Not a single embryo was compatible with life in our final cycle.

It's time to move on to the next phase, and I do not feel safe. Statistically, our five embryos should be enough. Our clinic says it. Our surrogacy agency says it. But our future as parents comes down to the outcome of five coin flips. Five chances. It would be so easy for things to go wrong, for our entire future to slip through the cracks, and by the time we'll know it's happened, it will be too late to go back. My eggs will be gone. We could ensure ourselves against that today: I still have good eggs. In fact, that last embryo in the set of this cycle's results failed exclusively due to a paternal issue. Statistically, the segmental aneuploidy listed in the first embryo more likely came from a paternal source too. (While most full chromosome abnormalities are from the mom, most segmental duplications or deletions are actually paternal in origin!) So even in this last cycle, my body didn't yield nothing useful. But pretty soon it will. A clock is ticking and our bank account balances don't align with it. I am completely terrified.

From the highest of hopes came the lowest of lows

Don't get me wrong, I want to be done. I can't tell you how much I hate all the distractions from my life, all the uncertainty, the emotional rollercoaster, the physical side effects, the scheduling conflicts. I hardly want to add more battles to my ongoing fertility coverage war with Cigna. I need to go back to 100% at work. I want my body and my life to belong to me again. Can you believe I actually ran on a treadmill for the first time in months yesterday? I still haven't internalized that I'm allowed to chase Lily when she's playing outside. Even these sorts of simple activities have been banned for months.

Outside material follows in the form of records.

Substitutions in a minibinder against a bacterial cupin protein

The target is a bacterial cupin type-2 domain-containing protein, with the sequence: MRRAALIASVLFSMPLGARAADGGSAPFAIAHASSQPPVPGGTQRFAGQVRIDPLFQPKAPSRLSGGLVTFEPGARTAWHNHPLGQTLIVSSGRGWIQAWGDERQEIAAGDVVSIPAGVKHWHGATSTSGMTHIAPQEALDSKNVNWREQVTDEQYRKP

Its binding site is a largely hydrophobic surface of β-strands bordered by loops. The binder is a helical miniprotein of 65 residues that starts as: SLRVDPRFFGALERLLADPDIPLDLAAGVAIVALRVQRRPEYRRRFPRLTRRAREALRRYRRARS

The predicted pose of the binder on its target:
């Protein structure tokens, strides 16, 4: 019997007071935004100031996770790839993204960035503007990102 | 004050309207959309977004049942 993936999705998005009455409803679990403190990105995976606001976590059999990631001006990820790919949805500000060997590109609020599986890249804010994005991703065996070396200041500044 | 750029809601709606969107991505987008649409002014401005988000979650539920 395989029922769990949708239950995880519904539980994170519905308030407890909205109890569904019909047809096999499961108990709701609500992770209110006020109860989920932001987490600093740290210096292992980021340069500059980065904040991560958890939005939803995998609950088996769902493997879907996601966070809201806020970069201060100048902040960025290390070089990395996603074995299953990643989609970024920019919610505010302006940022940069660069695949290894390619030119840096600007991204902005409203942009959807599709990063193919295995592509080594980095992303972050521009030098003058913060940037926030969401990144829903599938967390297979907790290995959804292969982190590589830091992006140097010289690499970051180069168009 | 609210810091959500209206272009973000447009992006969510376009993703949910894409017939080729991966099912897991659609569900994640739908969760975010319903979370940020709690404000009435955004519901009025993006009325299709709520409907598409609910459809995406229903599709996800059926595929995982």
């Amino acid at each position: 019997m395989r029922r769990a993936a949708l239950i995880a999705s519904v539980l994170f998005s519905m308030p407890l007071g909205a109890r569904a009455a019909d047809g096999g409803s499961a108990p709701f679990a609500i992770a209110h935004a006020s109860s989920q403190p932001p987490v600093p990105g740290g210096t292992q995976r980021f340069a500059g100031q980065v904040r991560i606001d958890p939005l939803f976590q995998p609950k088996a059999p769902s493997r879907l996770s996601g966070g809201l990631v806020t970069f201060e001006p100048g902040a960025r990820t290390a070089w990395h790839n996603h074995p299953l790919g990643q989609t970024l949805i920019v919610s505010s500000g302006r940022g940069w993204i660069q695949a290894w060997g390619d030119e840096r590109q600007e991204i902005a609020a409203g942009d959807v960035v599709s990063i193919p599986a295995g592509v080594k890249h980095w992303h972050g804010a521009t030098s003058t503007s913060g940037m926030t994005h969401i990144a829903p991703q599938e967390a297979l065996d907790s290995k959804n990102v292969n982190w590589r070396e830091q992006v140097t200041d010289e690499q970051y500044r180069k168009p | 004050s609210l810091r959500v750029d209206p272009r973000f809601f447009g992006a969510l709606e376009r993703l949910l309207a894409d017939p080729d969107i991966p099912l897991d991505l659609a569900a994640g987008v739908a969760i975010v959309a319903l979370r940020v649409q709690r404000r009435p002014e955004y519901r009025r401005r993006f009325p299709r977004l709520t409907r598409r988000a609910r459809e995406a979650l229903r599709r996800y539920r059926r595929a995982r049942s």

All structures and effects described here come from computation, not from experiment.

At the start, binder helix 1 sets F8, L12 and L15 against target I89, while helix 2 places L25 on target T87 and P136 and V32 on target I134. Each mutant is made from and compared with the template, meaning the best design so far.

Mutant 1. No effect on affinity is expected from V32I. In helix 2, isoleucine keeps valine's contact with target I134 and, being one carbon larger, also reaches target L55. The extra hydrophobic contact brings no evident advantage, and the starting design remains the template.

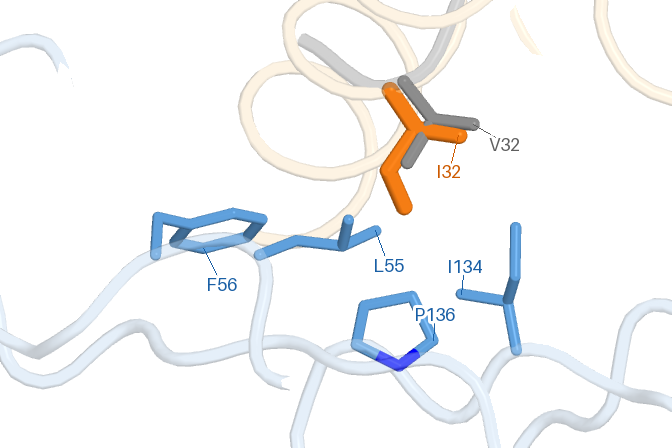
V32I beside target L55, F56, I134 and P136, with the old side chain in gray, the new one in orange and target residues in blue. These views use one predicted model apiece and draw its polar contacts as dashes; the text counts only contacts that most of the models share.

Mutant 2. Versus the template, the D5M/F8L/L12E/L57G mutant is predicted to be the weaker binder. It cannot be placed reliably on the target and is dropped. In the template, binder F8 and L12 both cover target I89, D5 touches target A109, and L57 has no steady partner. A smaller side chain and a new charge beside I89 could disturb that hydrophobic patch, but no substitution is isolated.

I just don't want it to end this way: as a failure. As someone who made nearly enough embryos to ensure herself a future she chased after, a second chance at parenthood after the collapse of the foster-to-adopt dream. As someone who gave up after coming so close. As someone who didn't have what it takes. But money is part of what it takes, and we don't have it. I can't allow myself to be the person who sacrificed all her family's financial resources, who tossed aside her responsibilities to her husband and fur babies in pursuit of a dream that was out of reach. It is out of reach. Five chances are all we'll get. And we don't know if they will be enough.